頑城)
作者的話:好吧,本章有一個怪怪的標題。
本作終于改成簽約的狀態了,什么完本啦、感謝啦、努力啦之類的話無需多說。從即日起,開始一日雙更!
諸君,要收藏啊!
—————以下是正文———————
蘇莫兒也看到了那匹遭難的馬,雖然一路上被它顛得七葷八素,但它畢竟是救命的……恩馬,她不禁又驚又悲,竟想伸手抓它。
“躺下!”金士麒立刻拖住她,“下面是冰,我們滾過去……”
金士麒看準了方向便往對岸滾了一圈,剛離開的地方便崩塌了一道裂縫。莫兒不敢遲疑,忙照著樣子滾過去。
就在這時,那伙騎兵也沖出了林子,他們看到冰面上的情形都慌忙扯住馬。只有一騎沖得太猛,連人帶馬都戳進了冰里。幾個騎兵忙下馬幫他,結果河冰接連爆裂,四個家伙連續掉了下去。
金士麒動作利落,嘩啦啦地便滾了一大半。一抬頭,莫兒沒跟上來。那姑娘已經落在了后面,她在雪地上翻滾的樣子……倒是很好看。

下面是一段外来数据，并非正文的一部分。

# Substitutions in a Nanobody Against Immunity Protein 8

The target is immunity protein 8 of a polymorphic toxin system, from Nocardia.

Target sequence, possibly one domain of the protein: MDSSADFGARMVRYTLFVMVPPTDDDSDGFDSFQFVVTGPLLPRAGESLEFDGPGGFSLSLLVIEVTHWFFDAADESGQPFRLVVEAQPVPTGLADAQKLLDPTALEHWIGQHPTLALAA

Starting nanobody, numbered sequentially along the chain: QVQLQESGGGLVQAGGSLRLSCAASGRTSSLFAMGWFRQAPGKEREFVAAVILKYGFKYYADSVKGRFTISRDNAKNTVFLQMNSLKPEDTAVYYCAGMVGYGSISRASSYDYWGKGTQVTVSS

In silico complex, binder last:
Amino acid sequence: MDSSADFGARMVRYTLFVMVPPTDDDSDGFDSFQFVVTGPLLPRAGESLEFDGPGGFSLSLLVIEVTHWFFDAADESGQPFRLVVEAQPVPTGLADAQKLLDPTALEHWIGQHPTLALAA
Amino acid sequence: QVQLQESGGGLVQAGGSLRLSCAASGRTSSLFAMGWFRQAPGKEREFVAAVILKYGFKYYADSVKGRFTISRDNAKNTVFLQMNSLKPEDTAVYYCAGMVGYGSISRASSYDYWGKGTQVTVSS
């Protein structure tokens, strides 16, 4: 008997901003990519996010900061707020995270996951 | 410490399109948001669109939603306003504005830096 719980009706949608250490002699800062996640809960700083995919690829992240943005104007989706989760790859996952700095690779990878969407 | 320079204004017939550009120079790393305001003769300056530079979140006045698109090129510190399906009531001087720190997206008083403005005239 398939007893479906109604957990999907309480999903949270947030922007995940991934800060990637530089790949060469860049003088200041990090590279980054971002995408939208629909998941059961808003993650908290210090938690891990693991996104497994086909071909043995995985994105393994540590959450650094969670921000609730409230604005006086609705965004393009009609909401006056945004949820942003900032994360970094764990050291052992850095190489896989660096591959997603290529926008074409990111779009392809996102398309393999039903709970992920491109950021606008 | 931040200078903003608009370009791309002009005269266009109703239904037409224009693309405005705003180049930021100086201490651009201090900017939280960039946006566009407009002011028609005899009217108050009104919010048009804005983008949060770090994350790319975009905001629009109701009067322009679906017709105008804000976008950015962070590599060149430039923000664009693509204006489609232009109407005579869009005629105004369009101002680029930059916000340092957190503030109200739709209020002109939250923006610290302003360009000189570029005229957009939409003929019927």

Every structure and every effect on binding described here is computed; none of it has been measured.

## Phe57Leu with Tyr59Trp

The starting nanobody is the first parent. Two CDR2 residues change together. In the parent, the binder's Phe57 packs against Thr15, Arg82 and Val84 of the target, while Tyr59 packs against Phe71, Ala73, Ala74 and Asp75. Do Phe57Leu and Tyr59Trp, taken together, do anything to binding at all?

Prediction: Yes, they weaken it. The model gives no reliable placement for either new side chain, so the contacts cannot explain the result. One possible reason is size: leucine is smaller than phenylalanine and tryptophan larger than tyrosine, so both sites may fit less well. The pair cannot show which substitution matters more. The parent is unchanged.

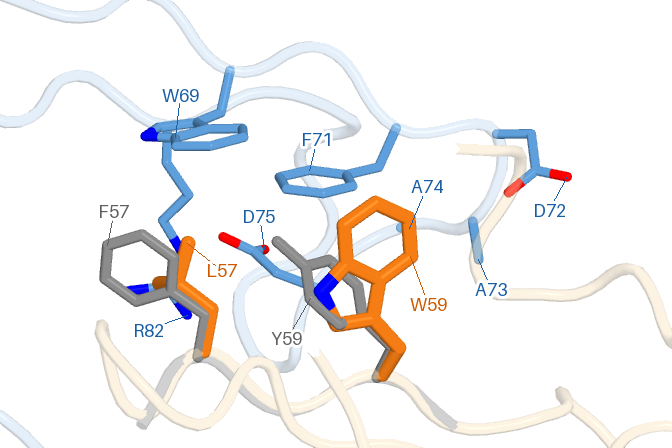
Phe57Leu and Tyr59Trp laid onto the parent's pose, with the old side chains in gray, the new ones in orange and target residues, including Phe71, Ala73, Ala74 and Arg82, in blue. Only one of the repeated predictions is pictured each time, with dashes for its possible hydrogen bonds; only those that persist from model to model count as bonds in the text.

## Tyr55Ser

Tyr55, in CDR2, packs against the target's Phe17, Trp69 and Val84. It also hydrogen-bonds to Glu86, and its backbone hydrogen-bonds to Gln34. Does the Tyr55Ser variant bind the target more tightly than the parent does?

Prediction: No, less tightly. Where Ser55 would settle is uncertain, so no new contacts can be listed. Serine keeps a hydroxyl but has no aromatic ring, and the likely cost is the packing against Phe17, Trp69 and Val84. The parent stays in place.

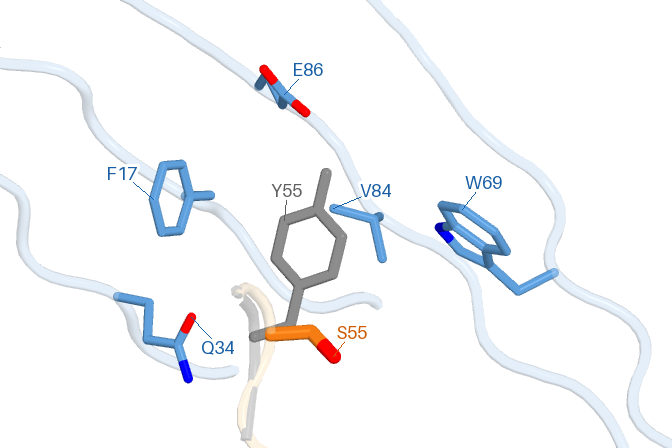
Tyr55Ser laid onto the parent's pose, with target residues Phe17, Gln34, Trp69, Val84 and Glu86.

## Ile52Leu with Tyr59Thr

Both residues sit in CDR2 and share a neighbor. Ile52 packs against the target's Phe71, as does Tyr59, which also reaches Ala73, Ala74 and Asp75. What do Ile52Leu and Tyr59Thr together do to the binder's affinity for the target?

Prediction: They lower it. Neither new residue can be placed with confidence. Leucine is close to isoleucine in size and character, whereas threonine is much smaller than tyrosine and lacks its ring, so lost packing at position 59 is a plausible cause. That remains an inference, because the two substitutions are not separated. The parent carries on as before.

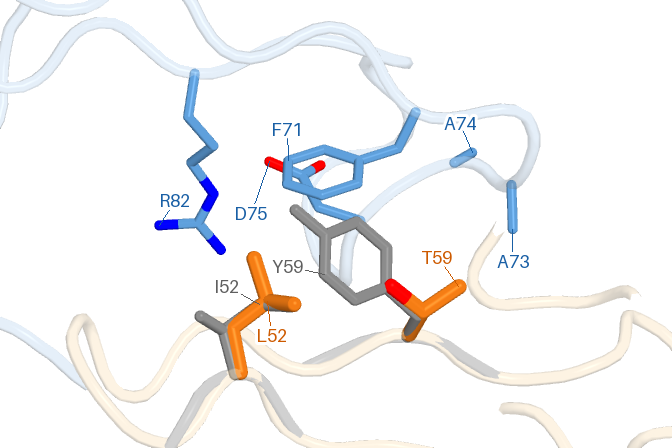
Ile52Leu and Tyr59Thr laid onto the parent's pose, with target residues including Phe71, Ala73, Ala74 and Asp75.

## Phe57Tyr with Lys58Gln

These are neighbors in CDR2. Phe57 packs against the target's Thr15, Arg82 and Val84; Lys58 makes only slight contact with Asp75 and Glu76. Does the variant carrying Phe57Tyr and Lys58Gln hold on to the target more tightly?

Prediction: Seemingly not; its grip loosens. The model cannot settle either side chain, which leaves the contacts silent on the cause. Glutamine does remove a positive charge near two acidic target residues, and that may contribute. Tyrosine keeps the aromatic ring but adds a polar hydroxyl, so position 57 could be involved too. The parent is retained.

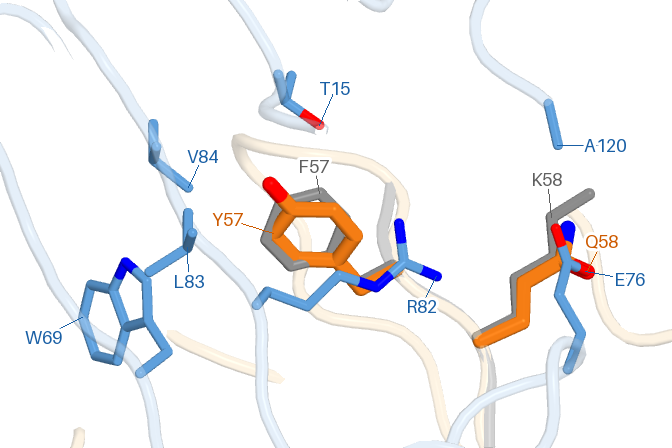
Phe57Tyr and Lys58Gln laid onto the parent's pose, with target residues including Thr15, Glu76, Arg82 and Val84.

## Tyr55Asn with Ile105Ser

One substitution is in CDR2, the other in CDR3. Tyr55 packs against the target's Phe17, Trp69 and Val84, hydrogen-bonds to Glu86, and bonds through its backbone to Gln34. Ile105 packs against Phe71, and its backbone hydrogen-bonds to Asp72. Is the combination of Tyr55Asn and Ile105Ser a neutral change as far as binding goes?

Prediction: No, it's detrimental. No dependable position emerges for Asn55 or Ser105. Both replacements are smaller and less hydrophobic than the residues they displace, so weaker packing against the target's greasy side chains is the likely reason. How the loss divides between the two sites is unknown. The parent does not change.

金士麒正在欣賞,猛然聽到空氣中一聲嘯叫,一根箭“喀”地戳在兩步遠處。
莫兒聽到射箭聲,爬起來就跑,腳下都是咔咔的碎裂聲。突然她身子一矮,一腳踩在了冰里。她剛剛下墜,手臂卻一緊,被生生提了出去。金士麒拉起她就跑,大步如飛,瞬間便奔到了河邊。
“咻……”又是一箭射來。插在他身旁兩步之外。
河對岸的騎兵都已經下馬,十來個家伙正在冰上匍匐前進。那岸上還站著一個人,手中持弓,正是吳三桂。
相距百步。
吳三桂不慌不忙地又抽了一根箭出來,搭在弓上。
金士麒卻覺得奇怪,剛才這廝射了兩箭,選擇的都是自己正停下來的好時機,他竟然都沒中!這小子,是不是故意放我?
“公子……”莫兒也爬了起來,“快跑啊!”
金士麒站在冰岸上,他在等下一支箭!他思緒萬千,難道吳三桂這小子,真被自己那一番高談闊論侃翻了,正在展現騎士精神?
第三箭!
那箭正撕開寒風,猛然射來。躲還是不躲呢?金士麒腦筋急轉。“呸!當然要躲!”他猛然向旁邊跳開兩步,只聽“喀”地一聲,那箭正射在他雙腿之間……
插在下面的雪地上。
金士麒驚叫一聲,連忙退開。他若不跳這一下,那箭又是偏差兩步。“吳三桂你小子果然在讓我……還是故意讓我放松警惕?隨后才追上來?我想得太多了……”
“公子!”莫兒嚇得忙撲上來,“你怎樣?”
“沒射到重要的東西,放心!”
莫兒氣的一跺腳,“快走!”
風更大了。如果非要一個數值的話,他估計是八級。
森林中白雪被大風席卷著,在樹木之間猶如一股股的白浪橫掃而過。
金士麒早就籌劃過,他要去南邊,到遼西走廊那邊去尋找人煙。只要走出大山就是一片平原,幾十里之類一定會有村落。此刻他還有一把劍、一張弓、二十羽長箭。還有一個屬于他的女人,可以給他增加無窮的勇氣。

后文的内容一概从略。